In the telegram Knud Rasmussen sent from Kotzebue announcing the success of his expedition, he included the noteworthy information, “Greenland tongue readily understood from Magnetic North Pole to Bering Strait.”
In fact, it was an understatement, for his “Greenland tongue” had served him and his companions well long before they reached the Magnetic North Pole in the territory of the Nattlingmiut — he had had little or no difficulty among the Iglulingmiut, the Aivilingmiut, or the inland Inuit of the Kivalliq.
This felicitous linguistic situation would change once he reached Nome, Alaska. Eskimos were there from all parts of Alaska to exploit the tourist season and sell curios to tourists.
This was an ideal situation in which to study Eskimo groups who had gathered from the North and the south. But it also meant Rasmussen would occasionally need the assistance of an interpreter.
His posthumous editor wrote, “Here [Nome] for the first time on all his travels round Arctic America, Dr. Rasmussen encountered linguistic difficulties.
“Wherever he had gone he had understood the dialects with very little trouble, and had also made himself understood to the natives. Now it appeared that south and west of the Yukon the dialectal differences were so great that he was unable thoroughly to discuss problems and other matters without the aid of an interpreter.”
In his own words, Rasmussen wrote: “The Eskimos from the south and west of the Yukon [River] spoke a dialect differing so considerably from the others that I found it, contrary to all previous experience, impossible to discuss difficult questions such as matters of faith and ceremonial, without the aid of an interpreter.”
The Eskimo language family is a branch of the Eskimo-Aleut family, which split into the separate languages of Eskimo and Aleut thousands of years ago. Aleut, which has several dialects, is spoken only in the Aleutian Islands and the Pribilof Islands.
The Eskimo languages, in turn, divided into two or perhaps three languages about 1,000 years ago in the estimate of linguists.
One branch is the Inuit language, spoken in Greenland, Canada and northern Alaska — a huge geographic extent. This is the area through which Rasmussen had the good fortune to travel all the way to Nome.
This language has many dialects, but neighbouring dialects are quite similar and mutually intelligible. This is known as a “dialect chain.”
The differences accumulate over distance, so that speakers of widely separated dialects may find mutual comprehension difficult or impossible.
An East Greenlander who flew from Ammassalik to Nome would find it difficult to comprehend the dialect spoken in Nome.

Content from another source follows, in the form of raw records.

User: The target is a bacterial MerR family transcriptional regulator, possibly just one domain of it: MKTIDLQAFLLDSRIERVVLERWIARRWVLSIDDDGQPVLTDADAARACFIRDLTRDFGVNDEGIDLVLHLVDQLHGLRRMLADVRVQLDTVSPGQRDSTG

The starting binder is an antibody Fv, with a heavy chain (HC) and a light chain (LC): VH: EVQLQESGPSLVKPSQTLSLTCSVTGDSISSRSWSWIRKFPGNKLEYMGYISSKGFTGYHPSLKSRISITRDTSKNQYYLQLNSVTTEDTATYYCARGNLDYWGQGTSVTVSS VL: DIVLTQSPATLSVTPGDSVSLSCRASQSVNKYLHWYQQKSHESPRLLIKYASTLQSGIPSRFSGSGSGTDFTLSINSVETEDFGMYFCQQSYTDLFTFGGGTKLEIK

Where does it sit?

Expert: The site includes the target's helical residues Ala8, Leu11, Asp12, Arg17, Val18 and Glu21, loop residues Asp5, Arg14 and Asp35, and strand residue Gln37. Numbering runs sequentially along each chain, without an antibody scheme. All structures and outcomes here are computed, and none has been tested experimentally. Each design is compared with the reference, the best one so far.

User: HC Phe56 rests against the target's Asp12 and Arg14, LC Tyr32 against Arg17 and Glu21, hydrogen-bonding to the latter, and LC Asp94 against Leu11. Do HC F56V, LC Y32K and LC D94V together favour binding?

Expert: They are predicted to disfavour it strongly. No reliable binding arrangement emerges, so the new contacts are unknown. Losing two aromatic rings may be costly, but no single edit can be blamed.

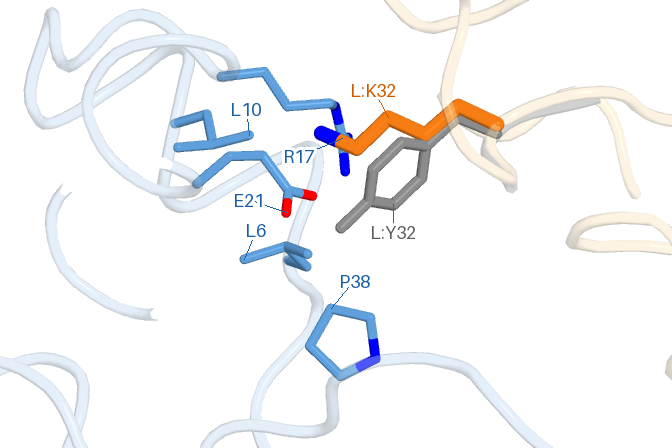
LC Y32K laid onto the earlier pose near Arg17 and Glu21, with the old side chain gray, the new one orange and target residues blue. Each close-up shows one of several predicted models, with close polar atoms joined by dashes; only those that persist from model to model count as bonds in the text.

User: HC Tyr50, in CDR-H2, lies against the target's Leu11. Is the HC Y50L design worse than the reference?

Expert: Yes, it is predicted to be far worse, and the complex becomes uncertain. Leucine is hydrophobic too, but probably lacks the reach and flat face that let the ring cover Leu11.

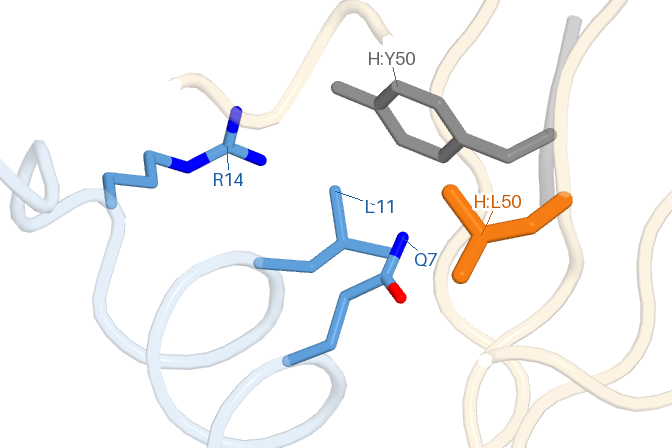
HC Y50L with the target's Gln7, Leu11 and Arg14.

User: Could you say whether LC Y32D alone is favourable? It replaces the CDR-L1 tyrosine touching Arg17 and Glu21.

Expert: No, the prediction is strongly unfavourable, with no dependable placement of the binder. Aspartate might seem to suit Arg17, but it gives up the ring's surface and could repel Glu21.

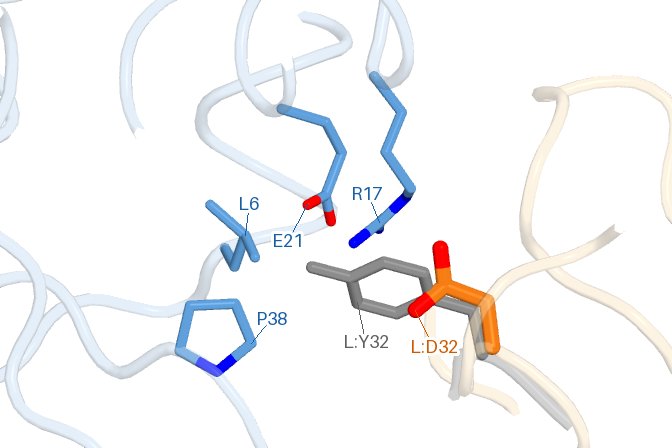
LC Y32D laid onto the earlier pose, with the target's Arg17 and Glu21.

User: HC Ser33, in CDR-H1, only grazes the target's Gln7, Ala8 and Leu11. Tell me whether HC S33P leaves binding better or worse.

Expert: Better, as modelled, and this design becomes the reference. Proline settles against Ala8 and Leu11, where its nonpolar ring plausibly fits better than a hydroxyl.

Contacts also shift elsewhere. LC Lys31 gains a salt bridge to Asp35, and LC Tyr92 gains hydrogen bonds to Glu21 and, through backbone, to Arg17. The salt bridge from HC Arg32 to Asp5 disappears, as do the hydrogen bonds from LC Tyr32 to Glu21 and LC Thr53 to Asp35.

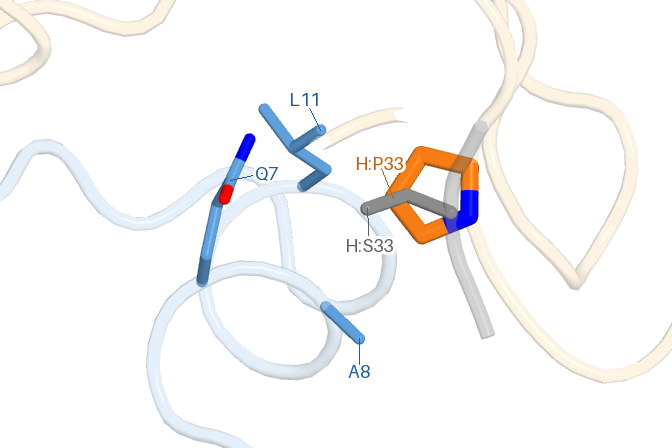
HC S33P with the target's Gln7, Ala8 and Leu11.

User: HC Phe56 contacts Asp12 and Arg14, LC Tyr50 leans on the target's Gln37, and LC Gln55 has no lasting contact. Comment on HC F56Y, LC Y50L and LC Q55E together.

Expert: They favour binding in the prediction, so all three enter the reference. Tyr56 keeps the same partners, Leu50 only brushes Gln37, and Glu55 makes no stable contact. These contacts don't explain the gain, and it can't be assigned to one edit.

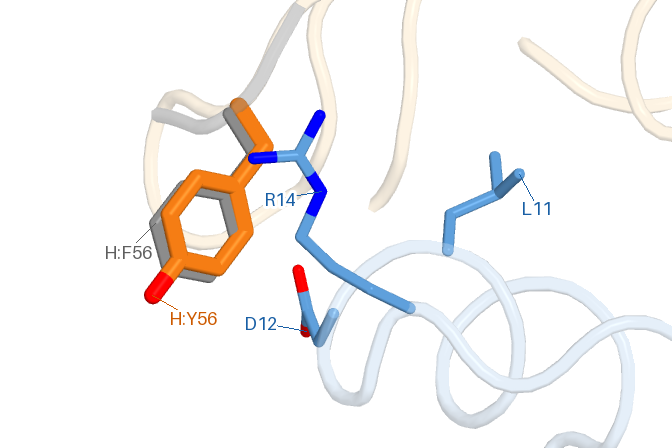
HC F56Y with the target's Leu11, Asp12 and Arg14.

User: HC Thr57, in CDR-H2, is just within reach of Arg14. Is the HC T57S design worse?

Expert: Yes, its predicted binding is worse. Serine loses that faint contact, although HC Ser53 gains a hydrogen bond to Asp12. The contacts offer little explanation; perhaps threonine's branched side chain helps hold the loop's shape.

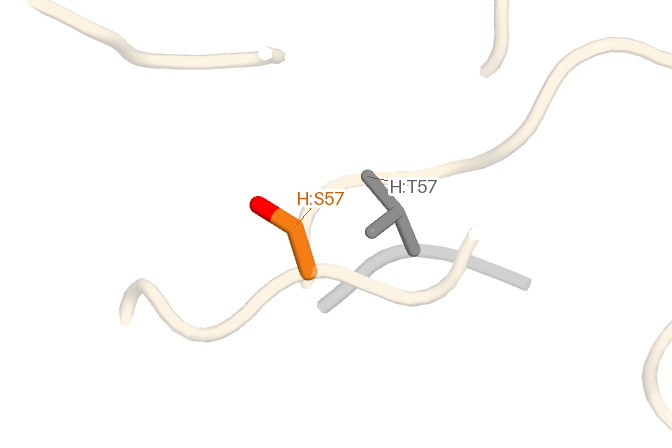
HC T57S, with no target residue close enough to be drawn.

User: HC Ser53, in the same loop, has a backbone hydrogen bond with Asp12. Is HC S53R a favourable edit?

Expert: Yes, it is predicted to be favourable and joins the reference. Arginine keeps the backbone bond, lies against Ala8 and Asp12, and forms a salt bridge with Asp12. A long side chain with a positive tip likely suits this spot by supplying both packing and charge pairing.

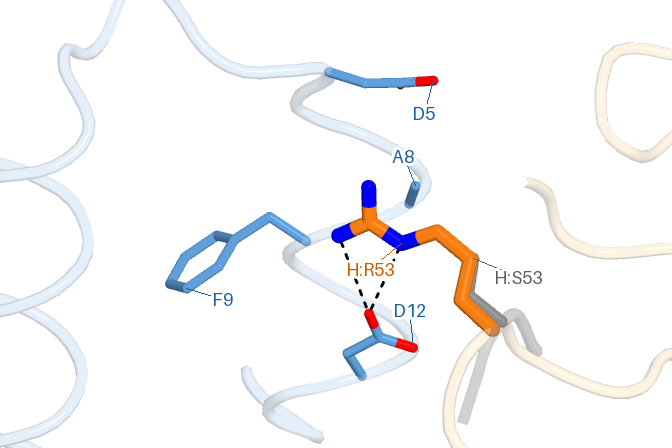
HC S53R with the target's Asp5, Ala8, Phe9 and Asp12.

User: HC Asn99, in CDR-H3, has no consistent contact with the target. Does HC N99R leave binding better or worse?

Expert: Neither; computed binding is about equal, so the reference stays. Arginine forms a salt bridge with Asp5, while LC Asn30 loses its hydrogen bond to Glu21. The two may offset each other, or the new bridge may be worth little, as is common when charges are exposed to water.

But Rasmussen and the two Inughuit had the advantage of having travelled slowly from one dialect area to another, making maximum use of the dialect chain concept.
The other branch of the Eskimo language family is the Yupik family of languages. These languages, some of which are mutually incomprehensible, are spoken in western and south-central Alaska and also in Chukotka, a part of Russia.

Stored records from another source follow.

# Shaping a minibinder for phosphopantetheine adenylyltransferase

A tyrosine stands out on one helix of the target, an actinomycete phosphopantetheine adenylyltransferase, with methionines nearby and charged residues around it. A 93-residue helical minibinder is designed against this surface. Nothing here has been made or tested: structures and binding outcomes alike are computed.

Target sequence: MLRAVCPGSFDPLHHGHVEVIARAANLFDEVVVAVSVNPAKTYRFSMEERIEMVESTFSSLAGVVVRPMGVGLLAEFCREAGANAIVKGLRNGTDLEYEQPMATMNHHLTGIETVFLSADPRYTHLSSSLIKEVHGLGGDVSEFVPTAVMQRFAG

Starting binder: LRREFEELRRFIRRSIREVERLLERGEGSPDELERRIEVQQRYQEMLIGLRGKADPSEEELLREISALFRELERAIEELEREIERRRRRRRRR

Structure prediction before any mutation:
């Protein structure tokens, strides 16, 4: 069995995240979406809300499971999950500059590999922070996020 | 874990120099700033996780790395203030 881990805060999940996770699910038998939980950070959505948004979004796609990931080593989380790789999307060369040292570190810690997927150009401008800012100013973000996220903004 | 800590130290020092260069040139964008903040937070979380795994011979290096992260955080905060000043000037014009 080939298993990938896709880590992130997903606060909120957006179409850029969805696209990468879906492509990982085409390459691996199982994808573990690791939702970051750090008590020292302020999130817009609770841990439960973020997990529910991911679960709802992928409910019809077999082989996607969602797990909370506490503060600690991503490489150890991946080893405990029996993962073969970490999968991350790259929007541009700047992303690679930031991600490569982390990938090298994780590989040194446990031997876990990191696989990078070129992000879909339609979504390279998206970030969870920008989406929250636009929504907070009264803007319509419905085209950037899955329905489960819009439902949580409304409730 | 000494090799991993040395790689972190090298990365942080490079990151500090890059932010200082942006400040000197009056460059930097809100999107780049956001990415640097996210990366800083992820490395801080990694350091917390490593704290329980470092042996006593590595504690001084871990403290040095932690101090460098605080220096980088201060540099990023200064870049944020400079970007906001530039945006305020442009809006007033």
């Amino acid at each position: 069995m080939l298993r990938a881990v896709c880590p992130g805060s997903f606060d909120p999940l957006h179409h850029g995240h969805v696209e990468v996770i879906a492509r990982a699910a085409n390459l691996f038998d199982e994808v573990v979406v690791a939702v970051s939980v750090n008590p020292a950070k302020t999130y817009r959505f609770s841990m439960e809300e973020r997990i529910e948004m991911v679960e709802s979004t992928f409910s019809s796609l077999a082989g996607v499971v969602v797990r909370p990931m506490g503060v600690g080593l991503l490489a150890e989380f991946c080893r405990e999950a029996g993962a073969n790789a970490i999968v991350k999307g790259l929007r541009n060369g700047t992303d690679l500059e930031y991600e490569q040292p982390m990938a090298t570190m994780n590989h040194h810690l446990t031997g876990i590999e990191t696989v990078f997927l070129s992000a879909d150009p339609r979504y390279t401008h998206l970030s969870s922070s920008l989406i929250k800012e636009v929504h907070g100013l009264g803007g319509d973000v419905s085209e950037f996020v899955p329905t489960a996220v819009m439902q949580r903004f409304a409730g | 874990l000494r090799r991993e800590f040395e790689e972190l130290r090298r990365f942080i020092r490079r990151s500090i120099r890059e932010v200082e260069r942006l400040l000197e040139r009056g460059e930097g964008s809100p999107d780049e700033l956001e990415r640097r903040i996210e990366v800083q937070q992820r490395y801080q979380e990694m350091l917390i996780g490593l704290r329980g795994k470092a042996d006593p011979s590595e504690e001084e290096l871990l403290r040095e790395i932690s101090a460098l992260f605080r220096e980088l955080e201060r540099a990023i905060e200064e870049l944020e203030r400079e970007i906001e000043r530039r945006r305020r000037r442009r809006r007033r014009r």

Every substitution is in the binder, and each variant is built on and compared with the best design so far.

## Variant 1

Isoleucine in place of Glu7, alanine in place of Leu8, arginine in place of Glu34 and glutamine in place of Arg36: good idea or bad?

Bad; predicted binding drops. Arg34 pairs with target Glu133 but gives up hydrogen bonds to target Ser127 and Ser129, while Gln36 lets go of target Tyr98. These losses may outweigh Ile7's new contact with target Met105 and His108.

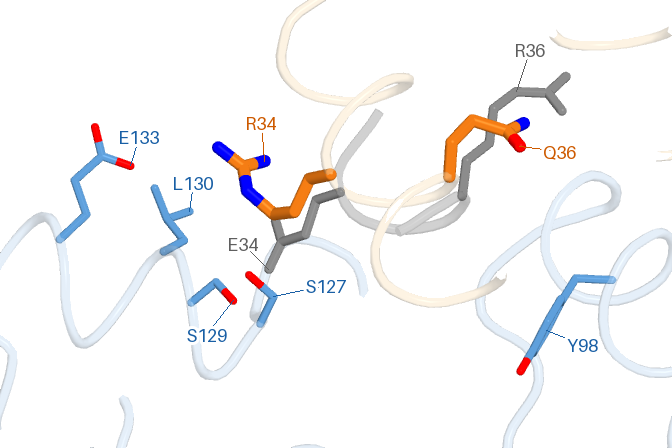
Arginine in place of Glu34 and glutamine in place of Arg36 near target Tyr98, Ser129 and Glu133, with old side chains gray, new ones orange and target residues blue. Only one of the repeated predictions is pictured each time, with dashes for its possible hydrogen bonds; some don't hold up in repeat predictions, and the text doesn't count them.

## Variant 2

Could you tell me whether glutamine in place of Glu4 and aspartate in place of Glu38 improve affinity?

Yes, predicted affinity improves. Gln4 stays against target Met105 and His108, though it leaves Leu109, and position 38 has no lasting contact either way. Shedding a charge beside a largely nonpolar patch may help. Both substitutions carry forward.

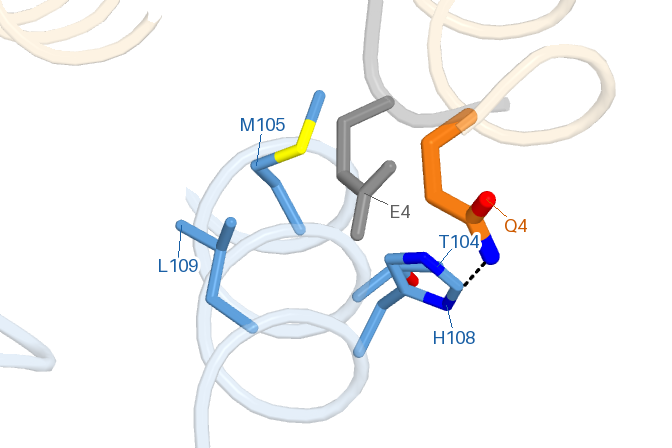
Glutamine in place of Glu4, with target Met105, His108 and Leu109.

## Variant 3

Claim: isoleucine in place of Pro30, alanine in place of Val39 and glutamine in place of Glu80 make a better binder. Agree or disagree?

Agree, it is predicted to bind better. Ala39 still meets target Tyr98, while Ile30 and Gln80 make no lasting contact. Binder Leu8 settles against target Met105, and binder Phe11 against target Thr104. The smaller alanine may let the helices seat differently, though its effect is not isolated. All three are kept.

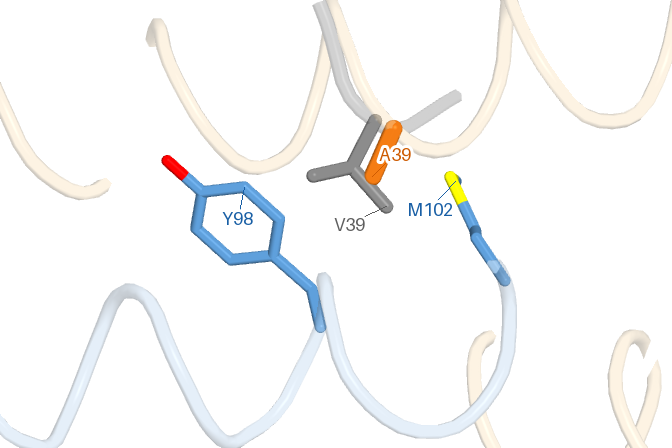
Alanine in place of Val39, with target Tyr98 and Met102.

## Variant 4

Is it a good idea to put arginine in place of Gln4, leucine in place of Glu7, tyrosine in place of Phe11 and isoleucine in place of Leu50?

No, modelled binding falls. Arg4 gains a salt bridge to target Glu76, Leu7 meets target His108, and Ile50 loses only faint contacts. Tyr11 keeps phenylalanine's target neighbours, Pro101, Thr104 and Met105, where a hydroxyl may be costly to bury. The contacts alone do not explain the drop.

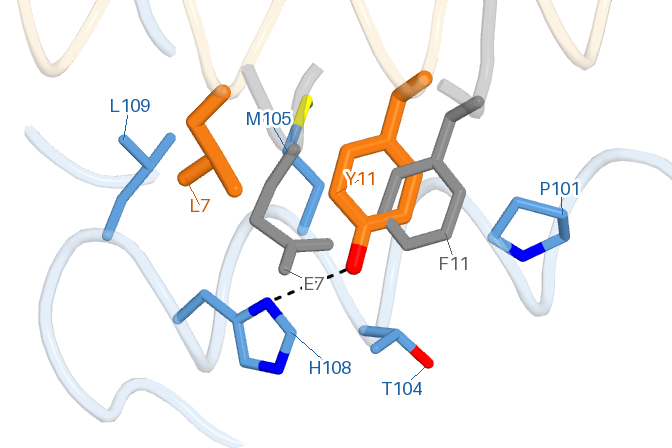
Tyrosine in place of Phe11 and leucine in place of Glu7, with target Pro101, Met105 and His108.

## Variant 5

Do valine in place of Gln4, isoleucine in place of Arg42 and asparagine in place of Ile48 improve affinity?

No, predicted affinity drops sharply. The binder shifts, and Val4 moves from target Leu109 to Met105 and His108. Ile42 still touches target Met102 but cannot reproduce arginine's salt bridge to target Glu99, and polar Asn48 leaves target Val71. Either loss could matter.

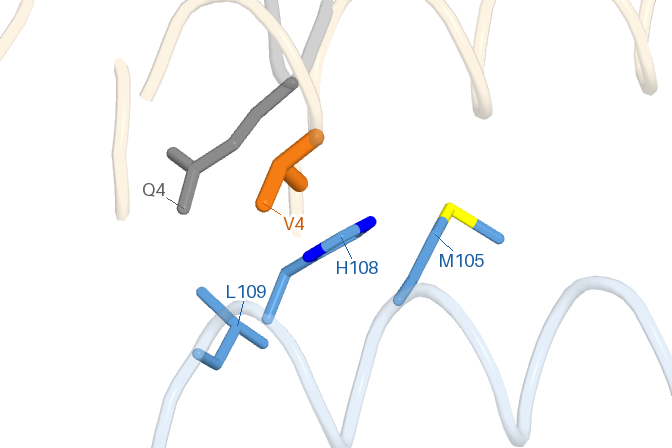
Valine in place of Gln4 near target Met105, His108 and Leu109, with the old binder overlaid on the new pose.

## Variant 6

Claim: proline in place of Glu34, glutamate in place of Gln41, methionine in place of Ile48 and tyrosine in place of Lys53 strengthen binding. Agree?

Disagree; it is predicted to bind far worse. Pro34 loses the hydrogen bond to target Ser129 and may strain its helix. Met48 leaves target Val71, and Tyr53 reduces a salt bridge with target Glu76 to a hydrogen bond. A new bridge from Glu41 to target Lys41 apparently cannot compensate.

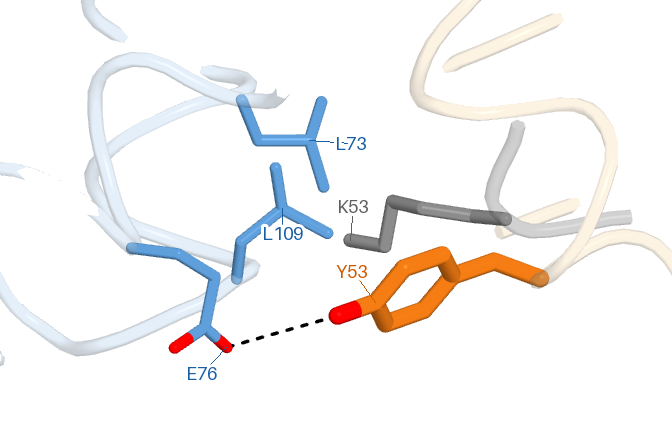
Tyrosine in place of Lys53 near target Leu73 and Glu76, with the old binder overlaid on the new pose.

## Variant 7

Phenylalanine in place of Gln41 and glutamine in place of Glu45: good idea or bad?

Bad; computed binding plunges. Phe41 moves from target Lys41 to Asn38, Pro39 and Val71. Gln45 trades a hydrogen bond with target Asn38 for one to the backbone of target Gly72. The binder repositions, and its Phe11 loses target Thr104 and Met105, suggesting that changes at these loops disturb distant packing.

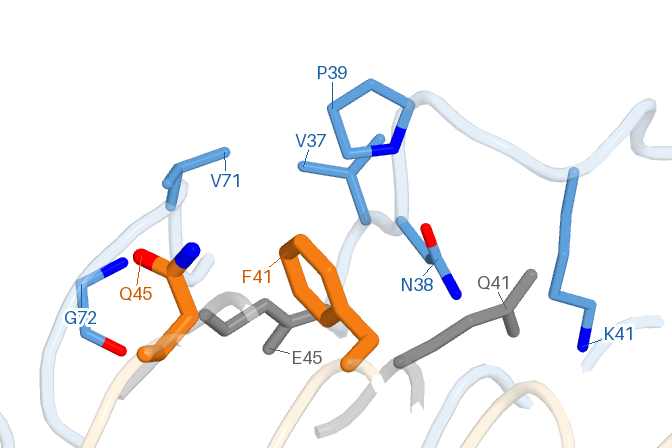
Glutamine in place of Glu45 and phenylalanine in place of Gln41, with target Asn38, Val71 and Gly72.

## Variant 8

The line separating the Inuit languages from Yupik is the Yukon River, which empties into the Bering Sea south of Norton Sound. (A third purported branch of Eskimo was Serenikski, spoken in and around one village in Chukotka, which became extinct in 1997.)
It is because Yupik-speakers do not call themselves Inuit that the term “Eskimo” is often used in Alaska and in discussions of Alaska — and in this article — when an overarching term is needed for the speakers of both Inuit and Yupik languages.
It is unclear when Rasmussen first formulated a plan to visit the small Eskimo population in Siberia. He wrote, “It is hard to say when I got the idea for it, for it has grown up together with me.”
The idea had been with him since 1905, when he first talked of his grand plan for an expedition to North America. At times since then, as his plans and funding requirements changed, he downplayed the idea, sometimes eliminating it completely from the plans he made public or formulated with the committee responsible for overseeing the Thule Station.
An analysis of those various plans as they had evolved over the years indicates the hope was always there.
Certainly, he harboured the idea throughout the expedition because he wrote to Ib Nyeboe, chairperson of the Thule Committee on July 29, 1921, from Greenland — after the expedition members had left Denmark, but a month before they sailed for Canada — that he would like to cross from Cape Prince of Wales in Alaska to Cape Dezhnev in Siberia.
He wrote at that time about his “strong wish to reach as far as possible all the most important areas in Alaska, inhabited by Eskimos, and — of course — in addition, a trip across the Bering Strait to the Yuits [Siberian Yupik].”
But in his telegram from Kotzebue, there is no mention of a side trip to Siberia, only that the expedition has been a success.
Travelling from Kotzebue toward Nome on the Silver Wave, off Cape Prince of Wales, he encountered Siberian Yupik visitors on their way home from trading.
He wrote, “It was a party of Siberian Eskimos from East Cape, on their way home from Teller where they had been to trade. It was a hurried meeting, but thrilling in its way, and left me more than ever keen to visit these people on their own ground.
“In the extreme eastern corner of Siberia live the most westerly of all the Eskimos, and here surely was the most fitting point at which to end the Expedition.”
Perhaps it was at that moment that he resurrected his plan to cross Bering Strait.